Les précédentes opérations illustrent l’enjeu. En 2024, sans garantie, le Cameroun avait mobilisé 332 milliards de FCFA à un taux de 10,75 %. Le 30 janvier 2026, les 415 milliards levés à l’international l’ont été à 10,12 %, taux ramené à 7,79 % après un swap de devises – mécanisme permettant de transformer un emprunt libellé en dollar en dette en euro afin de limiter le risque de change et d’améliorer le coût final.
La garantie recherchée auprès de la BAD et de l’ATIDI vise donc à réduire davantage les taux applicables au reliquat de 585 milliards de FCFA. Toutefois, l’efficacité d’un tel mécanisme demeure tributaire des conditions globales du marché. L’expérience passée en témoigne : en 2015, lors de sa première émission d’eurobond de 1,5 milliard de dollars, le Cameroun avait obtenu une garantie partielle de la BAD de 500 millions d’euros, mais n’avait mobilisé que 750 millions de dollars à un taux de 9,75 %, ramené à un peu plus de 8 % après swap. La même année, malgré une garantie partielle de la Banque mondiale, le Ghana avait dû consentir un taux encore plus élevé, à 10,75 %.

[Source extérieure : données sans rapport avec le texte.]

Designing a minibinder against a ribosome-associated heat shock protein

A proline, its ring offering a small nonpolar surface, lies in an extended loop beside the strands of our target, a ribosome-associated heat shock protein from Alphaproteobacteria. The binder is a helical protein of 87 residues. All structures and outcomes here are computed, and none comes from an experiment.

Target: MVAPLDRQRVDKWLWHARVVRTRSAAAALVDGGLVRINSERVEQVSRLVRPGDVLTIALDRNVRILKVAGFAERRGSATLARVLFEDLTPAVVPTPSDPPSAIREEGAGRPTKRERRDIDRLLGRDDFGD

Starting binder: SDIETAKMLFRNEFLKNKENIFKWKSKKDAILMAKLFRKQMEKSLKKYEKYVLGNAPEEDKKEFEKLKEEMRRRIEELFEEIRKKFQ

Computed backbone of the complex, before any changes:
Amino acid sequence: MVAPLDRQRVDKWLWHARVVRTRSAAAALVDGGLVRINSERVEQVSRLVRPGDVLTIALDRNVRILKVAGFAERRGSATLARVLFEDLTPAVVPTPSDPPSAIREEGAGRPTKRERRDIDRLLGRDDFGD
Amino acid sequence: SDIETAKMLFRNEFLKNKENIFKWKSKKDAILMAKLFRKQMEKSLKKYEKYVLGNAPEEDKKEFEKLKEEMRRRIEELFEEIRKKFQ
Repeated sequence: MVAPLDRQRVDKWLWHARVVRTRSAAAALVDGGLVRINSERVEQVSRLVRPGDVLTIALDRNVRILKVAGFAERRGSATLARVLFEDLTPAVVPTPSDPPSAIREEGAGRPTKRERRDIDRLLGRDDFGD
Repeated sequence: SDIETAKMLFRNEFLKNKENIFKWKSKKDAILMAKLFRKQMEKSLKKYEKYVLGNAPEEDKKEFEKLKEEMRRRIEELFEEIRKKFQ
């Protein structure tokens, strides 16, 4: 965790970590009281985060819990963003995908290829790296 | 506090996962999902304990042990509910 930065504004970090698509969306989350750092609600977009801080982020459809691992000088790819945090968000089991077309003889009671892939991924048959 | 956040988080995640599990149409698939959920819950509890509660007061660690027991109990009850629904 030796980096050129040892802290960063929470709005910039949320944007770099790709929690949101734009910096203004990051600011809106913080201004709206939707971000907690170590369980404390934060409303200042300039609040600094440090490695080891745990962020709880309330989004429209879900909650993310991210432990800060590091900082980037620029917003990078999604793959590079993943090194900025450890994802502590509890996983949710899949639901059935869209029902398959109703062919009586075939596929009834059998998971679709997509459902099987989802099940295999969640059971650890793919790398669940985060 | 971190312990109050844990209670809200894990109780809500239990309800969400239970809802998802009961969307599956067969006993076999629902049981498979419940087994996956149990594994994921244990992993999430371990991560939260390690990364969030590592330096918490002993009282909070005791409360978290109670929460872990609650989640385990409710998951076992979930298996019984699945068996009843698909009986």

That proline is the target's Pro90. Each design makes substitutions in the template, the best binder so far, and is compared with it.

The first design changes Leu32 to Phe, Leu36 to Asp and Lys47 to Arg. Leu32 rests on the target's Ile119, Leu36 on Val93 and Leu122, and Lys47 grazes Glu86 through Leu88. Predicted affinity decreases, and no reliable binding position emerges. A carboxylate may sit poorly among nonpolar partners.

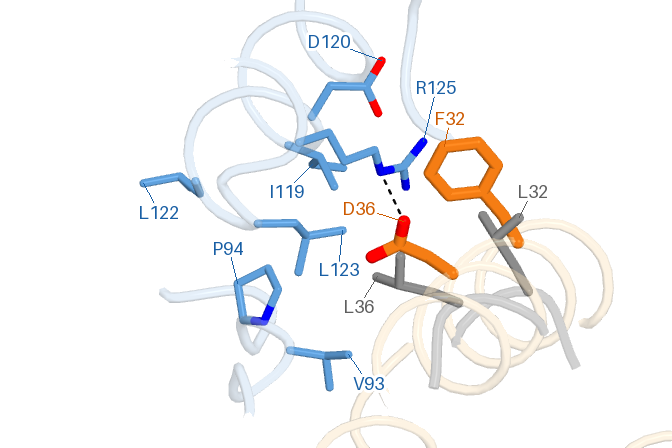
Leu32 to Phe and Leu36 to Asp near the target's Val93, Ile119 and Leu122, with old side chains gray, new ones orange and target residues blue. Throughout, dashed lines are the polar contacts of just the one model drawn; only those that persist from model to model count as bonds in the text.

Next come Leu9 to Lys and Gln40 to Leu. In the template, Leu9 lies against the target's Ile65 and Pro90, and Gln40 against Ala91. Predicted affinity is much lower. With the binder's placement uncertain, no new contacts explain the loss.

Dans un contexte international marqué par la volatilité des taux et la sélectivité accrue des investisseurs, Yaoundé mise ainsi sur l’ingénierie financière et l’appui des partenaires multilatéraux pour contenir le coût de son endettement extérieur tout en sécurisant les ressources nécessaires au financement de son budget 2026.